The Montevideo Convention suggests a different perspective in Article 3:

The political existence of the State is independent of recognition by the other States. Even before recognition the State has the right to defend its integrity and independence, to provide for its conservation and prosperity, and consequently to organize itself as it sees fit, to legislate upon its interests, administer its services, and to define the jurisdiction and competence of its courts. The exercise of these rights has no other limitation than the exercise of the rights of other States according to international law.

Although this statement is more directly relevant to the dispute on various theories of the legal effect of recognition, it also implies that the existence of a state does not primarily rest on its relations to other states and its own foreign policy capacity.

There are several examples of dependent states, which have only a limited capacity to enter into international relations and are usually mentioned as a special category. For example, colonies in the process of becoming independent often had a limited capacity to enter into international relations.
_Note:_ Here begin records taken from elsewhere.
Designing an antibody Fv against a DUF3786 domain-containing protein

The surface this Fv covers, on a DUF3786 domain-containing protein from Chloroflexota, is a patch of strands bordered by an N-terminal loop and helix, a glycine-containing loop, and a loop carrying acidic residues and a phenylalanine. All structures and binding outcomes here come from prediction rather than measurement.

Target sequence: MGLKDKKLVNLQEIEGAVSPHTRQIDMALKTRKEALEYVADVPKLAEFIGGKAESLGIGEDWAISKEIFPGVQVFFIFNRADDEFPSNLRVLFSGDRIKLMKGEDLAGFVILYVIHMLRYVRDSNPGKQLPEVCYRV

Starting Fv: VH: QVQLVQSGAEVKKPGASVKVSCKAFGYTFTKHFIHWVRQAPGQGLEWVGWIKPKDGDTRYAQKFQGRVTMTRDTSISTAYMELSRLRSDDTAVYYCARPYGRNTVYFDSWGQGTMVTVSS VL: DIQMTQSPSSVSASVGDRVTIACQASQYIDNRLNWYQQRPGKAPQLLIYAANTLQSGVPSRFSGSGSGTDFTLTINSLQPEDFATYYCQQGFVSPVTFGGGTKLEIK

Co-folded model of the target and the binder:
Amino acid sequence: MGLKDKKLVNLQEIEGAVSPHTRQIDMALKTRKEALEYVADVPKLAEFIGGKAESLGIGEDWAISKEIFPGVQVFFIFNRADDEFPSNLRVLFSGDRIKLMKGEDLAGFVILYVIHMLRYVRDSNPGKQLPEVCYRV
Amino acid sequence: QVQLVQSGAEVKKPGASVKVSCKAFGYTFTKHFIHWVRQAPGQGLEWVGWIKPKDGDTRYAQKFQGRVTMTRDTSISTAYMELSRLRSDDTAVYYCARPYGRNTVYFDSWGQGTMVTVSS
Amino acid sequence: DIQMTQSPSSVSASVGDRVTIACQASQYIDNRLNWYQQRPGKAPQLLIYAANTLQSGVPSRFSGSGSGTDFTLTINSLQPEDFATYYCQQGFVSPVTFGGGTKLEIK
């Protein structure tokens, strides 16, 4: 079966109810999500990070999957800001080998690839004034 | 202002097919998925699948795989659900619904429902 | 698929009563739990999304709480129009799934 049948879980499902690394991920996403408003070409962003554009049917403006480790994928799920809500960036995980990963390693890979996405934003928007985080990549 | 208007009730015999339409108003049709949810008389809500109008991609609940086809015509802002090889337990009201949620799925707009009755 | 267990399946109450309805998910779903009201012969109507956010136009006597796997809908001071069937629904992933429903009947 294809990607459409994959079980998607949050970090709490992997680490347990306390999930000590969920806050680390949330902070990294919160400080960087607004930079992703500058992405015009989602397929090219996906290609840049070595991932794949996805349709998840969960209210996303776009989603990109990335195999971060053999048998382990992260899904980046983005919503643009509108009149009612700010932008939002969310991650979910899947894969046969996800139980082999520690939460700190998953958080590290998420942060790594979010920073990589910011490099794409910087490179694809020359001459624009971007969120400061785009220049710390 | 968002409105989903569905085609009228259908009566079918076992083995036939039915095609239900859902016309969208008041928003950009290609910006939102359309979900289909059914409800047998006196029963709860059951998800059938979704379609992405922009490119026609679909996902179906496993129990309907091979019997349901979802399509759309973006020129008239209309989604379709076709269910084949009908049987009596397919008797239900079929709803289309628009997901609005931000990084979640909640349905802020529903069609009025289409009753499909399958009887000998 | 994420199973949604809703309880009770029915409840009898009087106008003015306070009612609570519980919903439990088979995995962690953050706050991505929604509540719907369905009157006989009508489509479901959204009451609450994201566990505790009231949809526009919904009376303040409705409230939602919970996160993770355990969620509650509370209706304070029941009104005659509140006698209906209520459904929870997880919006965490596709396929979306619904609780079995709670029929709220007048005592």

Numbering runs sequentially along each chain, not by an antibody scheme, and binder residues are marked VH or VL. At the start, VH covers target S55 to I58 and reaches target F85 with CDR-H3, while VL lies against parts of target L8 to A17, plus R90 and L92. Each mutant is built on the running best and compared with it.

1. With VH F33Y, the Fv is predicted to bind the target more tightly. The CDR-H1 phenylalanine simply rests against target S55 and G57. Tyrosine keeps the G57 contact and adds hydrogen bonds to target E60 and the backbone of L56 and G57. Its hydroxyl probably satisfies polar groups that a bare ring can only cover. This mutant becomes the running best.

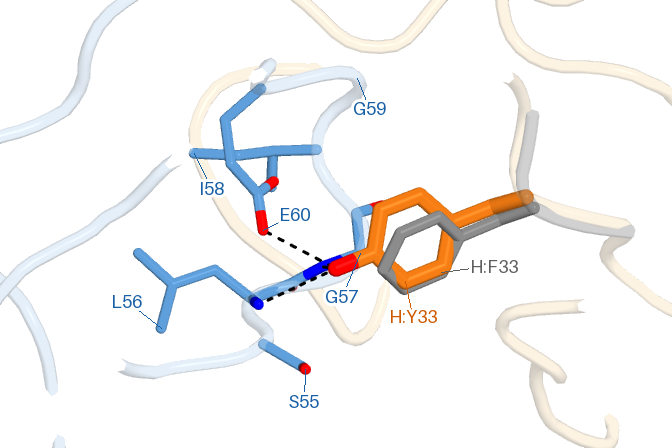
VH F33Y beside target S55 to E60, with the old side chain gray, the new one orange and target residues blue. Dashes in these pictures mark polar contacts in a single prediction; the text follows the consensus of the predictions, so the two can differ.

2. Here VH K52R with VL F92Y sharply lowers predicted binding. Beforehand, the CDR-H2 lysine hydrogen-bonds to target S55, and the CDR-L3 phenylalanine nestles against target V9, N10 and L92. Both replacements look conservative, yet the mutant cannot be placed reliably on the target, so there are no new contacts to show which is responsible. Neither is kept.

In practice, the formal grant of independence was usually preceded by a period of training, during which the colonial power delegated certain international functions to the colony, in order to give the local leaders experience of international relations. Protectorates were another example. The basic feature of a protectorate is that it retains control over most of its internal affairs, but agrees to let the protecting state exercise most of its international functions as its agent. However, the exact relationship depends on the terms of the instrument creating the relationship, and no general rules can be laid down. Protectorates were generally a by-product of the colonial period, and most of them have now become independent. Trusteeships and ‘associated territories’ that were placed under the control of the United Nations after the Second World War were also limited in their capacity to conduct foreign relations.